ルーリアは薬を飲み、シルトたちは素早く準備を整え、ドレスも装飾品も化粧も、その全てを完璧に仕上げた。
「では、次のシルトとマティーナ組のモデルは舞台へどうぞ」
「はい」
顔が熱くなり、緊張で胸が高鳴る。
練習通りにすれば大丈夫。
レイドが引いてくれた手を思い出し、ルーリアは深呼吸してから舞台の上に立った。
出来るだけ上品に、そして優雅に見えるように、一歩一歩ゆっくりと足を進めていく。
コツッ……コツッ……
闘技場内に、自分の足音だけが響く。
まるで誰もいないように、観戦席はシンと静まり返っていた。
……え、な、何? この静けさは?
心の中では戸惑いつつも、審査員たちの前まで歩いて行き、そこで足を止める。
ここからは、シルトたちが考えた演出をすることになっていた。
ルーリアは胸の前で両手を重ね、祈るように長いまつ毛を伏せる。
手の平に闇の魔法を集中させ、黒く煌めく蝶を作り、それを両手で捧げるように、そっと空へ放った。
ひらひらと、煌めく黒蝶は人々の視線を集めて舞い上がり、やがて小さな光の粒に姿を変えると、サクラの花びらが散るように舞台の上へと降り注いだ。
降り積もった花びらが照らす道をゆったりと歩き、舞台
最後に、スカート部分を手で持って軽く腰を落とし、ルーリアは舞台を下りた。
……??
もしかして、誰かに聴覚障害の魔法でも掛けられているのだろうか? そう思うくらい、会場は静かなままだった。
「ルリ! すごく良かったよっ!」
「本当に! 演劇の舞台でも見ているみたいだった~」
すぐにシルトたちが駆け寄ってきて、モデルの出来を褒めてくれた。
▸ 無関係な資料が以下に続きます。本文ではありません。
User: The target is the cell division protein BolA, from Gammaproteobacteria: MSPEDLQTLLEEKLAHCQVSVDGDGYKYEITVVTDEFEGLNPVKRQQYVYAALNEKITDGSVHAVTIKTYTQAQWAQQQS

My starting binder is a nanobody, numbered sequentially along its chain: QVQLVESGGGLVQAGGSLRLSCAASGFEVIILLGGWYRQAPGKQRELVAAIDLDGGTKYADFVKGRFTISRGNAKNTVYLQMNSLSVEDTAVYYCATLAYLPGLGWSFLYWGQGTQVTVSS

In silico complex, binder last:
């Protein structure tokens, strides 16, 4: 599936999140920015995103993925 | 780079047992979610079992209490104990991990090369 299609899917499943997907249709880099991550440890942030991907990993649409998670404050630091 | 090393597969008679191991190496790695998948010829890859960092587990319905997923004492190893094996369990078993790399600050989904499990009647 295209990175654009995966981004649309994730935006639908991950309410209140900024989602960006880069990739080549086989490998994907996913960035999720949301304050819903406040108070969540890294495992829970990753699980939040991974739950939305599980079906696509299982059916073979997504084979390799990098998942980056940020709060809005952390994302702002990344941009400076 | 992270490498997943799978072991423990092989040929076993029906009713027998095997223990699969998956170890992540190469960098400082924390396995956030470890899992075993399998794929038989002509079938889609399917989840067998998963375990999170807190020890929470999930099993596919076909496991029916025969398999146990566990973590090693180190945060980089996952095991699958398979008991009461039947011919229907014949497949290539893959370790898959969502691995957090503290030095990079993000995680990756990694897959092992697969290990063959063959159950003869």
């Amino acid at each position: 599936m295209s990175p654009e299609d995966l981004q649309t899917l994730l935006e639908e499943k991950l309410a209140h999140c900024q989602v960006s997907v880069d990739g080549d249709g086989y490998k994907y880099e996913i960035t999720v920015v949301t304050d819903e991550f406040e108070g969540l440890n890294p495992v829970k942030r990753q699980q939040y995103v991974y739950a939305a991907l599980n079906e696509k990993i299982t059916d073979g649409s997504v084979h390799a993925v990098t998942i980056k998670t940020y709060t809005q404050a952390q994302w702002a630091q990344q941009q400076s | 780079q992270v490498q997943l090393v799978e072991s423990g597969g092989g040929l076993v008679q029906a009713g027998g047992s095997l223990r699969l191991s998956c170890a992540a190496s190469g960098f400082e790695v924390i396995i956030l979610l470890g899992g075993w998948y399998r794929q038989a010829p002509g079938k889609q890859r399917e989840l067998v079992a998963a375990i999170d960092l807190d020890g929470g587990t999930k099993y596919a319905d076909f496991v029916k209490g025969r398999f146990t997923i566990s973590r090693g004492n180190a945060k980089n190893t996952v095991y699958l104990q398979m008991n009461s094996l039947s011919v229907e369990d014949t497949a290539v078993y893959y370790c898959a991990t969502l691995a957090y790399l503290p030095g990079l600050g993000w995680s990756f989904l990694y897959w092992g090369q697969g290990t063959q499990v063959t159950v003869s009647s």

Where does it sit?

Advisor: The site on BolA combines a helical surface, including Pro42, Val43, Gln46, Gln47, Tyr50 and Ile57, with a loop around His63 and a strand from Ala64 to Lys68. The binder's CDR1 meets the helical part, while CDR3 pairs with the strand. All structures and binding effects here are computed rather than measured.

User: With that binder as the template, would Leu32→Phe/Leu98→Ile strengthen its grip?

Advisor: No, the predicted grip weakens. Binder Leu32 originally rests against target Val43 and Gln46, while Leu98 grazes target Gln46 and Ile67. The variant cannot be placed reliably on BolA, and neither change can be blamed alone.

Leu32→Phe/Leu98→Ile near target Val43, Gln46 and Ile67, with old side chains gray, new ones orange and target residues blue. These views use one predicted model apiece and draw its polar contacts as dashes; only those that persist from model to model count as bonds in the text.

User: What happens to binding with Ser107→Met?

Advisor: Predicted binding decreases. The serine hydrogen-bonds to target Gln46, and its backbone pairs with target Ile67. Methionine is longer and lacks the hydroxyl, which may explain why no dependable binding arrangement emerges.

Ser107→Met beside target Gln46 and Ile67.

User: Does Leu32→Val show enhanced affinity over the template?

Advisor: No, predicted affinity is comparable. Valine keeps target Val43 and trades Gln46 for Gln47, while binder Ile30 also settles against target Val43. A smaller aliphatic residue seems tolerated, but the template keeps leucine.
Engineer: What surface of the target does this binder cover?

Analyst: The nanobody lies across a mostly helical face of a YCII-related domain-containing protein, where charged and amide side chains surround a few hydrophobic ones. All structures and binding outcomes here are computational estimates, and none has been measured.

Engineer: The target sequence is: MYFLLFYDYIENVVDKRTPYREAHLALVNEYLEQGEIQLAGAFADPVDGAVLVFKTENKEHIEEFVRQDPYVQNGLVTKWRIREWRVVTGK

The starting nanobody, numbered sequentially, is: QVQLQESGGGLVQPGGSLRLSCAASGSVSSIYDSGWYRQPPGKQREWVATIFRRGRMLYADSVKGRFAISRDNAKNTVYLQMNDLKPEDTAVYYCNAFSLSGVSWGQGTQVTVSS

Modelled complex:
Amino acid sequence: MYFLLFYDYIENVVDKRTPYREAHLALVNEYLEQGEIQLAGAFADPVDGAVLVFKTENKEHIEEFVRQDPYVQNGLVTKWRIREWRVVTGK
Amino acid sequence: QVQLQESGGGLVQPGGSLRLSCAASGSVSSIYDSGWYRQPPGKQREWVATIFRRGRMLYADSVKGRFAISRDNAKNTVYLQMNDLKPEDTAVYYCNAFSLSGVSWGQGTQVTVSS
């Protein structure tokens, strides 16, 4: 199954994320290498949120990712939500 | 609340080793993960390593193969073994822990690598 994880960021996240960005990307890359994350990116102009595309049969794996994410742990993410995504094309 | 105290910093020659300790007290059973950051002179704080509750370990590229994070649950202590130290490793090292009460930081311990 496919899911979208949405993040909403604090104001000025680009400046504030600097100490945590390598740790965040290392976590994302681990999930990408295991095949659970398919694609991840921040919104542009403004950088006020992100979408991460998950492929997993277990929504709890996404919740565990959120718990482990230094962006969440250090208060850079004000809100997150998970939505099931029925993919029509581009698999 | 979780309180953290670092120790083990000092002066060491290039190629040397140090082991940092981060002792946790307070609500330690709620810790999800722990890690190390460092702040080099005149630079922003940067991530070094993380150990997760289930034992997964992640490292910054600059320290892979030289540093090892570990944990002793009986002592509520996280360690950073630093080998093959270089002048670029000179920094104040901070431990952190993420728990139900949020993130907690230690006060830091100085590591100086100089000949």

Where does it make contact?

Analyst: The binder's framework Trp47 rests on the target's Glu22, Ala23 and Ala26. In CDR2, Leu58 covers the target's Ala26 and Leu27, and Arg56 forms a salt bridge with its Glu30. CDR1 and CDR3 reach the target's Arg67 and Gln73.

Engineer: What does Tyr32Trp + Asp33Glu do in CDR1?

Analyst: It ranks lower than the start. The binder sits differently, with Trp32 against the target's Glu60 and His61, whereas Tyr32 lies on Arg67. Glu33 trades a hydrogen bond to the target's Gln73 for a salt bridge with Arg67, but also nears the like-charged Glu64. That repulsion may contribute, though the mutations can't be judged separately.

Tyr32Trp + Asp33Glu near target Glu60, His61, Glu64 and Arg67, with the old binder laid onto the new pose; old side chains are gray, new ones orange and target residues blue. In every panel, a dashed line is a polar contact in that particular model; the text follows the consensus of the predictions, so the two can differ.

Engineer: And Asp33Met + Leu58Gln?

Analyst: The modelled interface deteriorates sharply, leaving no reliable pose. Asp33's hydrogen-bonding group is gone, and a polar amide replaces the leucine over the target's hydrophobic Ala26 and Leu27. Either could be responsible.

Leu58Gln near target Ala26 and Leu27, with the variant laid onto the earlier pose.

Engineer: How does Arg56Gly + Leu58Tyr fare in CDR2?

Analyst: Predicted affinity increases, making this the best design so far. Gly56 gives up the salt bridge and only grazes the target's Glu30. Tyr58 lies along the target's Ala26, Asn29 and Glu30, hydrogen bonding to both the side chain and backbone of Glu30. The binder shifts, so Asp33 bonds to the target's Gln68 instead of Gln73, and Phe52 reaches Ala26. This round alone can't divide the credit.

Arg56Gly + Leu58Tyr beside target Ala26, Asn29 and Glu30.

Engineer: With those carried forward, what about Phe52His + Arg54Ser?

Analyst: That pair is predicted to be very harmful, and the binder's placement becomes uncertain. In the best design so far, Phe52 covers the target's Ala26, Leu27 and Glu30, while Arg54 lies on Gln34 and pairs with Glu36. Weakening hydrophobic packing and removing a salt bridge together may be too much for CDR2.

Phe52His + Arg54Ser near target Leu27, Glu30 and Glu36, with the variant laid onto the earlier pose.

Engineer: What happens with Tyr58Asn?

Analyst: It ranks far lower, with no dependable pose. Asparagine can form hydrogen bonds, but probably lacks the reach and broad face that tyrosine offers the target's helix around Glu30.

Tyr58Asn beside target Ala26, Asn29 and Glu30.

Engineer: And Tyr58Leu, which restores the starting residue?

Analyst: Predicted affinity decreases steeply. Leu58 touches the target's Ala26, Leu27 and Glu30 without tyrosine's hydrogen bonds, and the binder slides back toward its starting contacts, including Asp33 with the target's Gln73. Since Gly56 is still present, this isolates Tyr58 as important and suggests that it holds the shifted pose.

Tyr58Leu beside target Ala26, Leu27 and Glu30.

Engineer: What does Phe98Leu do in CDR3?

二人の声は、ちゃんと普通に聞こえている。
「あの、わたしは何か失敗したんでしょうか? 見ている人たちの反応が何もなくて……」
不気味なくらい静かな観戦席の様子に不安を募らせていると、シルトはルーリアの肩をぽんぽんと叩いた。
「いやいやー。私たちは練習で見慣れてたけど、もうそろそろ来ると思うよ」
「……来る? 何が──」
そう言いかけた時、ザワザワッと観戦席に音が戻り、それはすぐに大歓声となって闘技場内に広がっていった。
ワアァアアァァ────ッ!!!
割れんばかりの拍手喝采。
その光景に、思わず後ずさってしまった。
自分を知っている人が身体の変化に驚いて固まるのは知っていたけど、知らない人まで同じような反応をするなんて。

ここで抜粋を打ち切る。